According to our model, school closures can significantly reduce the total number of influenza cases, but the epidemiological impact and societal costs of a school closure critically depend on the timing and duration of the closure. In the early days of a pandemic, there is typically considerable uncertainty about its transmission rate (or R0
) and its severity (or CFR). Policy makers face two interrelated decisions: (1) whether or not to implement a school closure policy; and (2) if so, which one. The answer to the first question depends on the predicted effectiveness and cost effectiveness of the effective policy options. We find that relatively few closure policies are efficient under the low transmissibility scenarios, while several are efficient under the high transmissibility scenarios. The answer to the second question depends on both the transmission rate and severity of the pandemic. Slower spreading pandemics call for early triggers and relatively long duration closures (12
weeks and 24
weeks), regardless of severity; and more rapidly spreading pandemics allow for higher triggers (e.g. 1.1% and 3%) coupled with moderate durations (averages of 125
days and 59
days, respectively), depending on the severity of the strain (see Additional file 1
for timing of the triggers for both cases). Although we assumed that the SAP estimates are exact in the model and single step errors, e.g. a policy intending to close school at a SAP of 0.8% actually closing school at 0.5% or 1.1%, do not make large differences in CARs, it is worth mentioning that these kind of errors can generate dramatic switches in the effectiveness of policy implementation, e.g. a switch from a cost effective strategy to a dominated or weakly dominated strategy (e.g. see low transmission, low CFR scenario in the Additional file 1
The policy options included fixed duration closures and re-opening triggers based on decreases in school-aged disease prevalence, both with and without additional surveillance to improve real-time prevalence estimates. Our model assumed that, in the absence of monitoring, decision-makers receive accurate estimates of prevalence with a one-week delay, and monitoring simply removes the delay. Although the direct cost of monitoring is assumed to be low, most of the efficient policies are either fixed duration or have non-monitored reopening triggers. This suggests that slightly lower reopening thresholds than those considered may provide a better balance between costs of closure and health outcome. Similarly, the efficiency of several trigger-based re-opening policies may indicate that there are better fixed durations than the values considered.

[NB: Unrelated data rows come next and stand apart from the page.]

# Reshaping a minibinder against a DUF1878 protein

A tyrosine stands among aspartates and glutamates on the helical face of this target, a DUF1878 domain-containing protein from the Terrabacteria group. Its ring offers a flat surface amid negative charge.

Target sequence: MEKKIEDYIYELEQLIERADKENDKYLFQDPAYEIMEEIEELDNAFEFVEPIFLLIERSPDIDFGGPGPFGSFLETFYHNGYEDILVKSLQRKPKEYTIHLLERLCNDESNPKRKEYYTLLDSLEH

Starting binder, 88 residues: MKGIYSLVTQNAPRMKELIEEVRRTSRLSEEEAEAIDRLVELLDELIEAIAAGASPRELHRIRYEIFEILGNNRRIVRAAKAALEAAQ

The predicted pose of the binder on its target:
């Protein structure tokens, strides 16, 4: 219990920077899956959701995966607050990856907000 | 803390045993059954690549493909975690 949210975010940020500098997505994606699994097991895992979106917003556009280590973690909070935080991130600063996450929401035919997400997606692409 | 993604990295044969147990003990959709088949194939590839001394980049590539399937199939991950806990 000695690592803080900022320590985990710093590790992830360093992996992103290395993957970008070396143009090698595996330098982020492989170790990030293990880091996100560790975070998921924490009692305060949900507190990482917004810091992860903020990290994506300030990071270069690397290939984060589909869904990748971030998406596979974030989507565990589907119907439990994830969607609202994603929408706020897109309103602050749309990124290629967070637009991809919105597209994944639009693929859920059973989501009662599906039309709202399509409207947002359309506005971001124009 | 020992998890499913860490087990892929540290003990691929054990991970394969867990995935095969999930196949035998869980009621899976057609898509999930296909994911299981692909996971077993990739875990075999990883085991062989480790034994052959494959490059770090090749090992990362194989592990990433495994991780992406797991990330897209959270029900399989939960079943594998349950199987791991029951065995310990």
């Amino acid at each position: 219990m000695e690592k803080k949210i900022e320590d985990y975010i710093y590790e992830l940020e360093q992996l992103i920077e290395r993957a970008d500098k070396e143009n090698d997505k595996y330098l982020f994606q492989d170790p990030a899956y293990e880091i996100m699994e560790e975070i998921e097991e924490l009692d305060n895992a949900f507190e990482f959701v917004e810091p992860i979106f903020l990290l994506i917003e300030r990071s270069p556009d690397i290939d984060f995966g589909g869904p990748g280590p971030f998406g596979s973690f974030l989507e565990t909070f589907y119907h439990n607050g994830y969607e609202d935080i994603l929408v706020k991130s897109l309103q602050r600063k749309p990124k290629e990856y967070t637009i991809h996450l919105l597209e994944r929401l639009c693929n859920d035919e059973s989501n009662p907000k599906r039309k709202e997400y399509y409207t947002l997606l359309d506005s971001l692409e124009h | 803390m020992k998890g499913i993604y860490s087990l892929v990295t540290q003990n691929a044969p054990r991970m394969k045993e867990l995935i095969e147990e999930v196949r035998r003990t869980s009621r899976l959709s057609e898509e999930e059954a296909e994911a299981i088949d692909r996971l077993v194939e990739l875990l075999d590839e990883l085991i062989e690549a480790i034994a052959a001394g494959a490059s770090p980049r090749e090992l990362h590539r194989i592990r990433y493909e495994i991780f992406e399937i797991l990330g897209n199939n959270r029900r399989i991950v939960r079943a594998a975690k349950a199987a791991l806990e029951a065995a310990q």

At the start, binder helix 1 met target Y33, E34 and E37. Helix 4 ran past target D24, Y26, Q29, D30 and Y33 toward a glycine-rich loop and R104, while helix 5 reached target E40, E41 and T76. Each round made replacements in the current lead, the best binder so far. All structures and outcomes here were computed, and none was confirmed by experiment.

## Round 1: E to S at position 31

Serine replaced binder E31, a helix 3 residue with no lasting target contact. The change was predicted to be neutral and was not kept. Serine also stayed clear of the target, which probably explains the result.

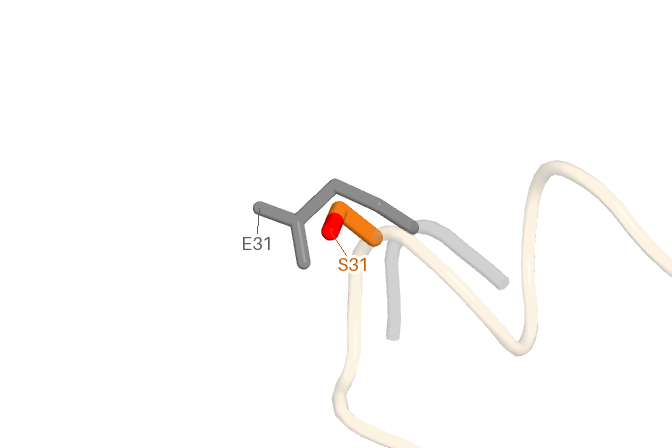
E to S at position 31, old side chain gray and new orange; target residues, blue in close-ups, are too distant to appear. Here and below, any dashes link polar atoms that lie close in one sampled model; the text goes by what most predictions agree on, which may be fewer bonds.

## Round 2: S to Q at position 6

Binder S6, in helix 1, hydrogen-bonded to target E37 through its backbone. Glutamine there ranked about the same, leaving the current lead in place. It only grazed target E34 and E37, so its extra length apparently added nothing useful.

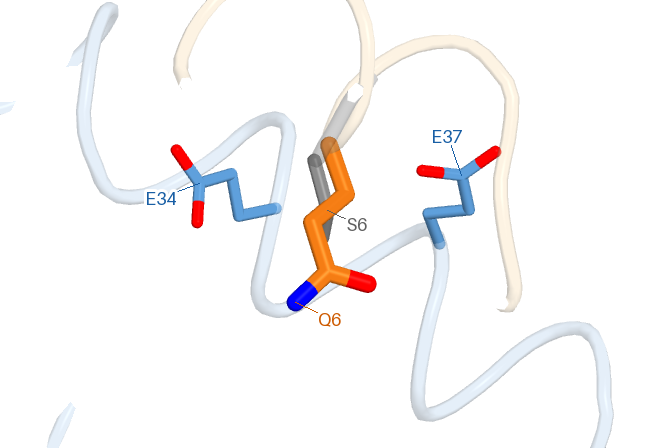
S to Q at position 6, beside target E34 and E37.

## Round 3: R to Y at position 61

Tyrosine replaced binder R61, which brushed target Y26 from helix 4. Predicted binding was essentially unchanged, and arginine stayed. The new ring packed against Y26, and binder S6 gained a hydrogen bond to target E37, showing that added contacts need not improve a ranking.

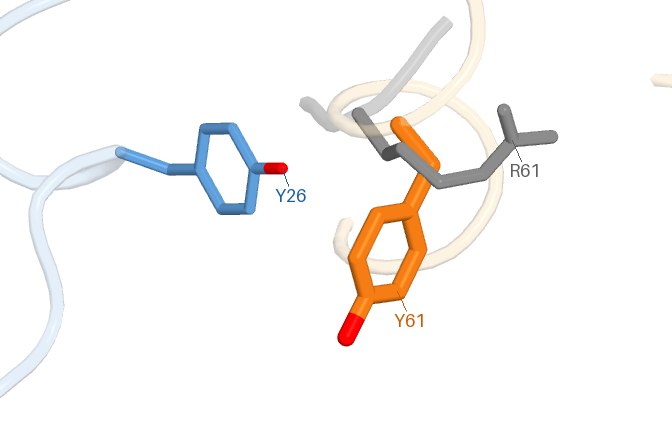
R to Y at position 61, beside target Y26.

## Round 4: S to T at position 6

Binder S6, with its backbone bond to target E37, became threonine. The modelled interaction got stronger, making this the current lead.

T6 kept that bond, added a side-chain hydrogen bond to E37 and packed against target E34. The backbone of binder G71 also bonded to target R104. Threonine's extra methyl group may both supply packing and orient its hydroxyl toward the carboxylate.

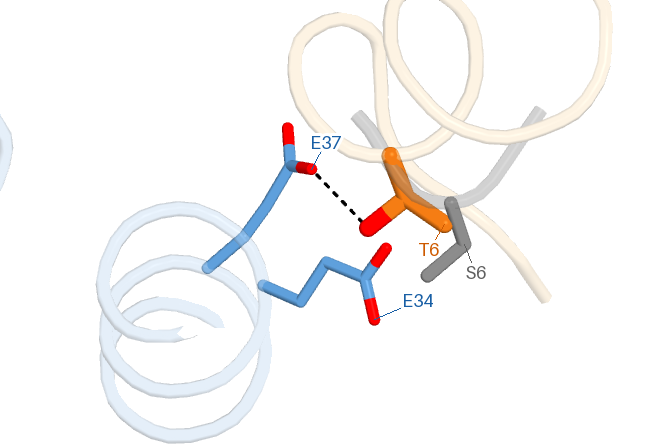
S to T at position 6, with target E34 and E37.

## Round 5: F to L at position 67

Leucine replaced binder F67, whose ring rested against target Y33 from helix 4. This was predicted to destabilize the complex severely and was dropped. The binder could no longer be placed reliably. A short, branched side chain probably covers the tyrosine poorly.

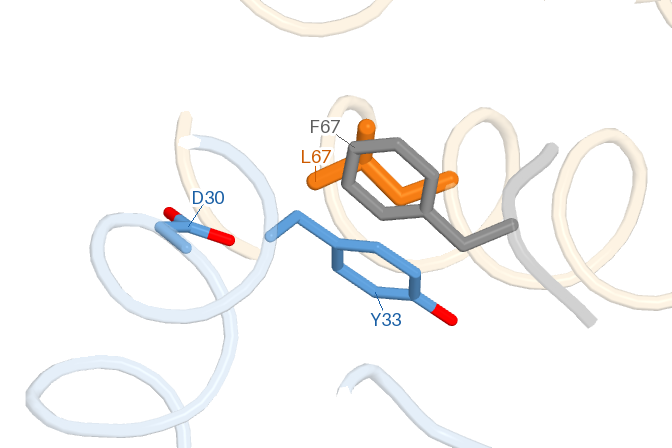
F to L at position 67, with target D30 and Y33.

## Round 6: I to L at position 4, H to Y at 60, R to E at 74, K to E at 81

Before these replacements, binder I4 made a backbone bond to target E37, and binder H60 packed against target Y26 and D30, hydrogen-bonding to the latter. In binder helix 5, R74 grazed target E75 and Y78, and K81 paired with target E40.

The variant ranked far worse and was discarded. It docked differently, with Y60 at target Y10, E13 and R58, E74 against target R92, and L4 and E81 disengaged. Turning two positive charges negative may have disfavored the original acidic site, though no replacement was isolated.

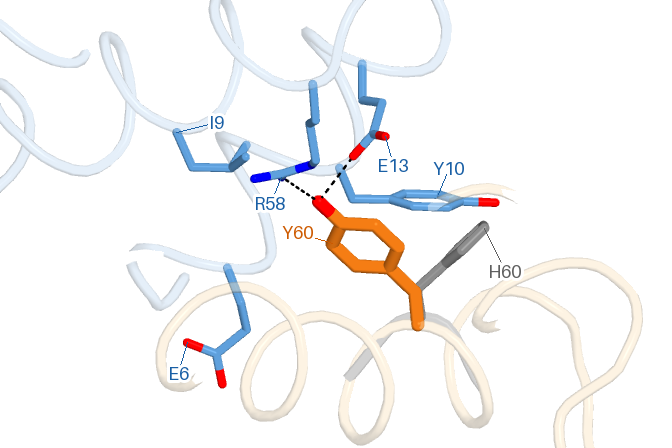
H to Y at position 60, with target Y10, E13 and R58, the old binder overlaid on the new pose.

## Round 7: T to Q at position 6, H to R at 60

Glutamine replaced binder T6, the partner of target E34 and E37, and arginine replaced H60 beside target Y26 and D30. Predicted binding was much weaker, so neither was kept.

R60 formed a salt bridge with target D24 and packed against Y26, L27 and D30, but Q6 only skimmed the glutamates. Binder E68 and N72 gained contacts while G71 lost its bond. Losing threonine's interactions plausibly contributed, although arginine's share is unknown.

In summary, we have integrated a mathematical model of influenza transmission dynamics into a cost-effectiveness analytic framework for evaluating a wide range of school closure and reopening policies with respect to their societal costs and health impacts. The presented rigorous approach of this paper can be adapted to evaluate and compare a variety of non-pharmaceutical, vaccine, and antiviral policy options for influenza. We have found that the transmission rate and case fatality rate of a spreading pandemic can dramatically impact whether or not a school closure policy is efficient and cost effective. Although not surprising, this highlights the importance of obtaining early and reliable estimates of pandemic severity to public health decision-making.